*** Begin section ***
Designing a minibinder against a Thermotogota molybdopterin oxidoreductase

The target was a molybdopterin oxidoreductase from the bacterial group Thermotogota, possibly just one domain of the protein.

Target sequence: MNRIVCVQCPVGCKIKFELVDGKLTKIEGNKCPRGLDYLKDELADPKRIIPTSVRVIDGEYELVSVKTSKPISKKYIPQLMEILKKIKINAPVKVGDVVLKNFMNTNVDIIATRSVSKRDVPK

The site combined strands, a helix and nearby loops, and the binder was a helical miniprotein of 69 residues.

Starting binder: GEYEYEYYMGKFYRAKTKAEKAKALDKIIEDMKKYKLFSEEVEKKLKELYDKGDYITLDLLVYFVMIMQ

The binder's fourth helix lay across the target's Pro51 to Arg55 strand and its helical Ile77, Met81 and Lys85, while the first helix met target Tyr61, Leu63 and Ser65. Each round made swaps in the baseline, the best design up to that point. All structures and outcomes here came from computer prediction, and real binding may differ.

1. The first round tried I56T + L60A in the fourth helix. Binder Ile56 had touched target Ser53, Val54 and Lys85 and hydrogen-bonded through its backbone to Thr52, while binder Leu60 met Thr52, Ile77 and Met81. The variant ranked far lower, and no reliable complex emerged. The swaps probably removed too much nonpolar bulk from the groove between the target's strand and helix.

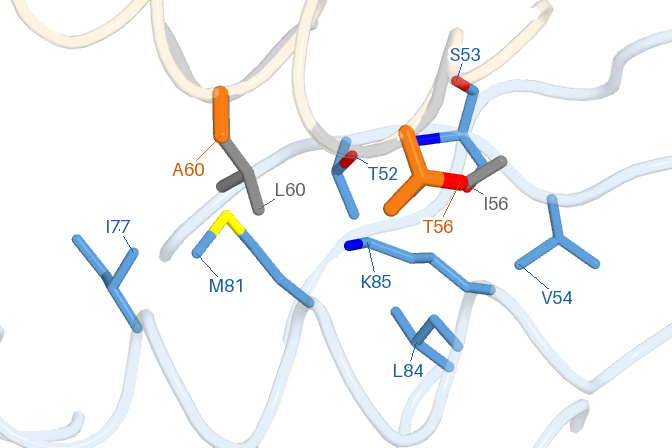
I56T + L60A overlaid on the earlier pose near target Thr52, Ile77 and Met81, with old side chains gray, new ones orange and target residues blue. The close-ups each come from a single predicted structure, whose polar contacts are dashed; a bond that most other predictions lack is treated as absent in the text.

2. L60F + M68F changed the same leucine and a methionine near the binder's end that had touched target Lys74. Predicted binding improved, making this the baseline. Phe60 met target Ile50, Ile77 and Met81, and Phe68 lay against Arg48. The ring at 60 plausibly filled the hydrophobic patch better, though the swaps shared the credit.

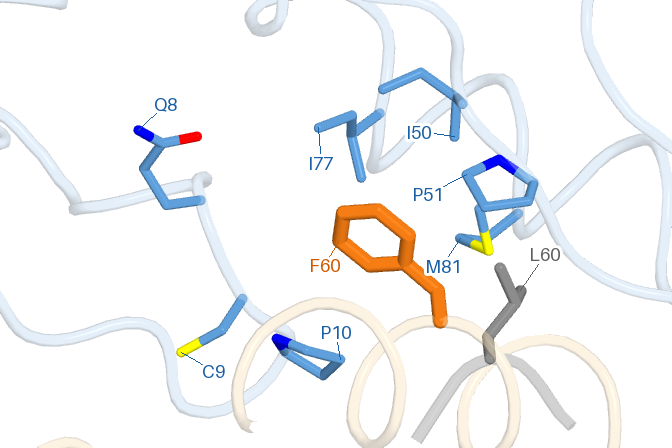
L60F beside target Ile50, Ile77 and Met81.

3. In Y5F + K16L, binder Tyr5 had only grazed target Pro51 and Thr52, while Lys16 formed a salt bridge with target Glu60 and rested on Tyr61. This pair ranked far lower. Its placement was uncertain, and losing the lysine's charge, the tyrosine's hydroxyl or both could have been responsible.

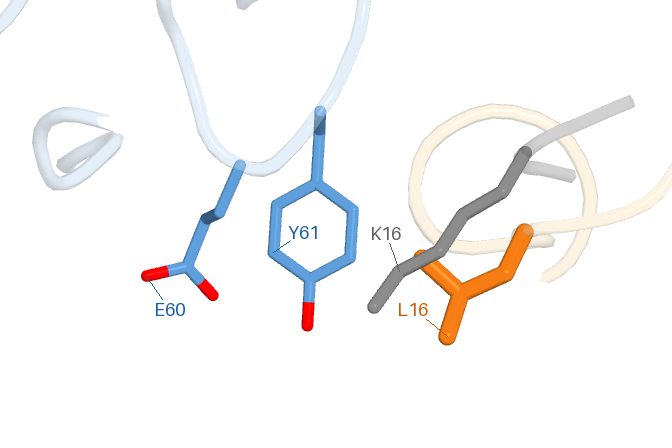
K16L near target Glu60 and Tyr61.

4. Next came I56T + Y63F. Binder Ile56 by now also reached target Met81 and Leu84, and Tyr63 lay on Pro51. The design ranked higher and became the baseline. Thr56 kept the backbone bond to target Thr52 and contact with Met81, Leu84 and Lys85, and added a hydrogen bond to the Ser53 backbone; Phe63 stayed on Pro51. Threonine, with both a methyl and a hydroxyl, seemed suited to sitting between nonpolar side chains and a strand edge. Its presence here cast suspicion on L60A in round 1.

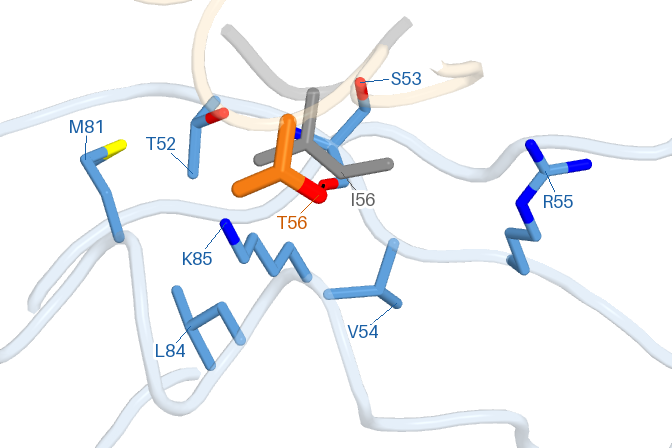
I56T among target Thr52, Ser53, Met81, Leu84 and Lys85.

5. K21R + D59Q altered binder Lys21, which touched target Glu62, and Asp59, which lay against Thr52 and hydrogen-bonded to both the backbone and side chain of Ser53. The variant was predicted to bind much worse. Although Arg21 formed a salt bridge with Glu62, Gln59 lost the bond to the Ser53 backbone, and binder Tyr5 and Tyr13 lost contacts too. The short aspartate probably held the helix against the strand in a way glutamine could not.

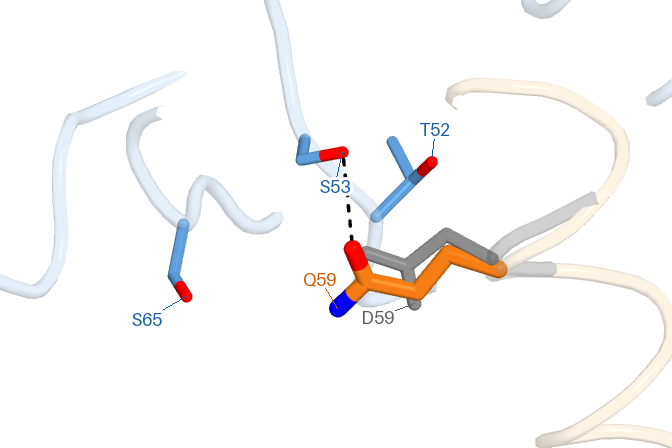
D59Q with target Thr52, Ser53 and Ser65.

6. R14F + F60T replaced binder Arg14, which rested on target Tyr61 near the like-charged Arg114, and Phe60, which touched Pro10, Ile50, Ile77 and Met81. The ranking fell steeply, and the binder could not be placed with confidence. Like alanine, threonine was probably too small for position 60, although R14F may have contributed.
*** End section ***
Exercise instructions: What is the number of lines in the entries above that contain the string "came"? Reply with the number and nothing more.

Exercise result: 2